Items from a dataset:
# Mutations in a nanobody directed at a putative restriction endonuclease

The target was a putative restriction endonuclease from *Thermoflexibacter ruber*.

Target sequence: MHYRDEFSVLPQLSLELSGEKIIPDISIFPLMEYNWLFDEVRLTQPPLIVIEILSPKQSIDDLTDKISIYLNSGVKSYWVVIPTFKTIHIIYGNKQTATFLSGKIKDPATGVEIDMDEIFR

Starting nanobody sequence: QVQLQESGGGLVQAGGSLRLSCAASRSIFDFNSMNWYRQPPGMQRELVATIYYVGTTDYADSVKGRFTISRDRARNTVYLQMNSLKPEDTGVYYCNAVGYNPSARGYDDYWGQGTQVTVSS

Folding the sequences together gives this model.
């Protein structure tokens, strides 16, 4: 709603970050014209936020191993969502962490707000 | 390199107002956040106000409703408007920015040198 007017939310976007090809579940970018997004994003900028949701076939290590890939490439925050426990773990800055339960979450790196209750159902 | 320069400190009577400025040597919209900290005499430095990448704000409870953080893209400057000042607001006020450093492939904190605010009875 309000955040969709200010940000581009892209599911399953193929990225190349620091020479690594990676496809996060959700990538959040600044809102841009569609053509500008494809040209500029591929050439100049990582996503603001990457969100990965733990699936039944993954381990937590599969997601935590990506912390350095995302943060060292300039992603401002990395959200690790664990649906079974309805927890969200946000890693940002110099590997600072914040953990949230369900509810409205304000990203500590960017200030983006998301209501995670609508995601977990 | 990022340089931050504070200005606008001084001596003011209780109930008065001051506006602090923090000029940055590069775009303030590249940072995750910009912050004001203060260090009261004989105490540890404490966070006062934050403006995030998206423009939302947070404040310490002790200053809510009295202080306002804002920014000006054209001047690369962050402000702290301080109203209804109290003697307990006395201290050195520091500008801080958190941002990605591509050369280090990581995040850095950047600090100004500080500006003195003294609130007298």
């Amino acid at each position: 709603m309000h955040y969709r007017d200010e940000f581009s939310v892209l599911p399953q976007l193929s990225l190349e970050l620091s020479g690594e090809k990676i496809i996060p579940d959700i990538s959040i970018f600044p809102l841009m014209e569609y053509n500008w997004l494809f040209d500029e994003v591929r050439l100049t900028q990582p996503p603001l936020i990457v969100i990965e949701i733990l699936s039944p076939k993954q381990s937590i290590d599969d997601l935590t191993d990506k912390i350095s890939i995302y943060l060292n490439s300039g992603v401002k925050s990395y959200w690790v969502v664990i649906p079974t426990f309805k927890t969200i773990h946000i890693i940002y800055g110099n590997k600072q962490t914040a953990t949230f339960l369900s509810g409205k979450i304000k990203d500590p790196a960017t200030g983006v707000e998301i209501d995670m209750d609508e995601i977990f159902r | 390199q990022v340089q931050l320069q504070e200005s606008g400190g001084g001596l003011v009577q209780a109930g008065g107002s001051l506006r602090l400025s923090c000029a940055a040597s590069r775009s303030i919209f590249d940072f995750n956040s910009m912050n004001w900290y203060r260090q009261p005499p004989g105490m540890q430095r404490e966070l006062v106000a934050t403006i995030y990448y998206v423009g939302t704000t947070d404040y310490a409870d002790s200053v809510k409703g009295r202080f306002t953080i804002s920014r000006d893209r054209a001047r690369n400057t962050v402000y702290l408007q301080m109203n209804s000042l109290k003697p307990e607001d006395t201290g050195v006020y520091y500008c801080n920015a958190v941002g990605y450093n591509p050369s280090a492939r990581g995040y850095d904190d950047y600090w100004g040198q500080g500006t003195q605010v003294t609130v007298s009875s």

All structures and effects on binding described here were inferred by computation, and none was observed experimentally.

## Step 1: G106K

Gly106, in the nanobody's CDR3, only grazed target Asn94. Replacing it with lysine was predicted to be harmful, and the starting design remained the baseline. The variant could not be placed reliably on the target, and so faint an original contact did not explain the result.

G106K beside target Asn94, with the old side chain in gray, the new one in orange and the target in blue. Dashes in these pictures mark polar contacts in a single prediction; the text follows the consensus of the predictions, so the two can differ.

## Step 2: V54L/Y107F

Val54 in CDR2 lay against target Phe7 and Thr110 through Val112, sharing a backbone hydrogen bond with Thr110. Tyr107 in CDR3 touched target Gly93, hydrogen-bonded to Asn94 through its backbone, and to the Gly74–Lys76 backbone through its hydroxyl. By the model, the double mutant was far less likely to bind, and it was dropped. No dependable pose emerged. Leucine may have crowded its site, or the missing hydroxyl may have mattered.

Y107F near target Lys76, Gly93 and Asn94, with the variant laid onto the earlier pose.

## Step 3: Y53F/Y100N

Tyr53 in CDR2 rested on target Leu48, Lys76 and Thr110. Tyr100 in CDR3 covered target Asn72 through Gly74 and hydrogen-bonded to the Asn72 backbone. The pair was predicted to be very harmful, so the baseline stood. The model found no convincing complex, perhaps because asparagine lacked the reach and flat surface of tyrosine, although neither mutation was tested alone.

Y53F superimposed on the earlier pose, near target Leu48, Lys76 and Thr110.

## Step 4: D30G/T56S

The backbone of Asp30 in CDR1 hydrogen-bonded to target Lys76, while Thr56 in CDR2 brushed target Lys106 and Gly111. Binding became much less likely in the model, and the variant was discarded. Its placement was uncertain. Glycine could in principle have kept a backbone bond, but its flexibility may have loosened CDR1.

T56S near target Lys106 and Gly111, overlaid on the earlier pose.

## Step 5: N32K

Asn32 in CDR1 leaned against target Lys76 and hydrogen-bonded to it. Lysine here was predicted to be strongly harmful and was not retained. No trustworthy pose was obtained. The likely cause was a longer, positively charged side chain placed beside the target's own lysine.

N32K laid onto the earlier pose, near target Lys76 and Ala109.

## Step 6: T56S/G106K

Exercise requirements: With no additions or omissions, transcribe every record.

Answer below:
# Mutations in a nanobody directed at a putative restriction endonuclease

The target was a putative restriction endonuclease from *Thermoflexibacter ruber*.

Target sequence: MHYRDEFSVLPQLSLELSGEKIIPDISIFPLMEYNWLFDEVRLTQPPLIVIEILSPKQSIDDLTDKISIYLNSGVKSYWVVIPTFKTIHIIYGNKQTATFLSGKIKDPATGVEIDMDEIFR

Starting nanobody sequence: QVQLQESGGGLVQAGGSLRLSCAASRSIFDFNSMNWYRQPPGMQRELVATIYYVGTTDYADSVKGRFTISRDRARNTVYLQMNSLKPEDTGVYYCNAVGYNPSARGYDDYWGQGTQVTVSS

Folding the sequences together gives this model.
């Protein structure tokens, strides 16, 4: 709603970050014209936020191993969502962490707000 | 390199107002956040106000409703408007920015040198 007017939310976007090809579940970018997004994003900028949701076939290590890939490439925050426990773990800055339960979450790196209750159902 | 320069400190009577400025040597919209900290005499430095990448704000409870953080893209400057000042607001006020450093492939904190605010009875 309000955040969709200010940000581009892209599911399953193929990225190349620091020479690594990676496809996060959700990538959040600044809102841009569609053509500008494809040209500029591929050439100049990582996503603001990457969100990965733990699936039944993954381990937590599969997601935590990506912390350095995302943060060292300039992603401002990395959200690790664990649906079974309805927890969200946000890693940002110099590997600072914040953990949230369900509810409205304000990203500590960017200030983006998301209501995670609508995601977990 | 990022340089931050504070200005606008001084001596003011209780109930008065001051506006602090923090000029940055590069775009303030590249940072995750910009912050004001203060260090009261004989105490540890404490966070006062934050403006995030998206423009939302947070404040310490002790200053809510009295202080306002804002920014000006054209001047690369962050402000702290301080109203209804109290003697307990006395201290050195520091500008801080958190941002990605591509050369280090990581995040850095950047600090100004500080500006003195003294609130007298």
């Amino acid at each position: 709603m309000h955040y969709r007017d200010e940000f581009s939310v892209l599911p399953q976007l193929s990225l190349e970050l620091s020479g690594e090809k990676i496809i996060p579940d959700i990538s959040i970018f600044p809102l841009m014209e569609y053509n500008w997004l494809f040209d500029e994003v591929r050439l100049t900028q990582p996503p603001l936020i990457v969100i990965e949701i733990l699936s039944p076939k993954q381990s937590i290590d599969d997601l935590t191993d990506k912390i350095s890939i995302y943060l060292n490439s300039g992603v401002k925050s990395y959200w690790v969502v664990i649906p079974t426990f309805k927890t969200i773990h946000i890693i940002y800055g110099n590997k600072q962490t914040a953990t949230f339960l369900s509810g409205k979450i304000k990203d500590p790196a960017t200030g983006v707000e998301i209501d995670m209750d609508e995601i977990f159902r | 390199q990022v340089q931050l320069q504070e200005s606008g400190g001084g001596l003011v009577q209780a109930g008065g107002s001051l506006r602090l400025s923090c000029a940055a040597s590069r775009s303030i919209f590249d940072f995750n956040s910009m912050n004001w900290y203060r260090q009261p005499p004989g105490m540890q430095r404490e966070l006062v106000a934050t403006i995030y990448y998206v423009g939302t704000t947070d404040y310490a409870d002790s200053v809510k409703g009295r202080f306002t953080i804002s920014r000006d893209r054209a001047r690369n400057t962050v402000y702290l408007q301080m109203n209804s000042l109290k003697p307990e607001d006395t201290g050195v006020y520091y500008c801080n920015a958190v941002g990605y450093n591509p050369s280090a492939r990581g995040y850095d904190d950047y600090w100004g040198q500080g500006t003195q605010v003294t609130v007298s009875s």

All structures and effects on binding described here were inferred by computation, and none was observed experimentally.

## Step 1: G106K

Gly106, in the nanobody's CDR3, only grazed target Asn94. Replacing it with lysine was predicted to be harmful, and the starting design remained the baseline. The variant could not be placed reliably on the target, and so faint an original contact did not explain the result.

G106K beside target Asn94, with the old side chain in gray, the new one in orange and the target in blue. Dashes in these pictures mark polar contacts in a single prediction; the text follows the consensus of the predictions, so the two can differ.

## Step 2: V54L/Y107F

Val54 in CDR2 lay against target Phe7 and Thr110 through Val112, sharing a backbone hydrogen bond with Thr110. Tyr107 in CDR3 touched target Gly93, hydrogen-bonded to Asn94 through its backbone, and to the Gly74–Lys76 backbone through its hydroxyl. By the model, the double mutant was far less likely to bind, and it was dropped. No dependable pose emerged. Leucine may have crowded its site, or the missing hydroxyl may have mattered.

Y107F near target Lys76, Gly93 and Asn94, with the variant laid onto the earlier pose.

## Step 3: Y53F/Y100N

Tyr53 in CDR2 rested on target Leu48, Lys76 and Thr110. Tyr100 in CDR3 covered target Asn72 through Gly74 and hydrogen-bonded to the Asn72 backbone. The pair was predicted to be very harmful, so the baseline stood. The model found no convincing complex, perhaps because asparagine lacked the reach and flat surface of tyrosine, although neither mutation was tested alone.

Y53F superimposed on the earlier pose, near target Leu48, Lys76 and Thr110.

## Step 4: D30G/T56S

The backbone of Asp30 in CDR1 hydrogen-bonded to target Lys76, while Thr56 in CDR2 brushed target Lys106 and Gly111. Binding became much less likely in the model, and the variant was discarded. Its placement was uncertain. Glycine could in principle have kept a backbone bond, but its flexibility may have loosened CDR1.

T56S near target Lys106 and Gly111, overlaid on the earlier pose.

## Step 5: N32K

Asn32 in CDR1 leaned against target Lys76 and hydrogen-bonded to it. Lysine here was predicted to be strongly harmful and was not retained. No trustworthy pose was obtained. The likely cause was a longer, positively charged side chain placed beside the target's own lysine.

N32K laid onto the earlier pose, near target Lys76 and Ala109.

## Step 6: T56S/G106K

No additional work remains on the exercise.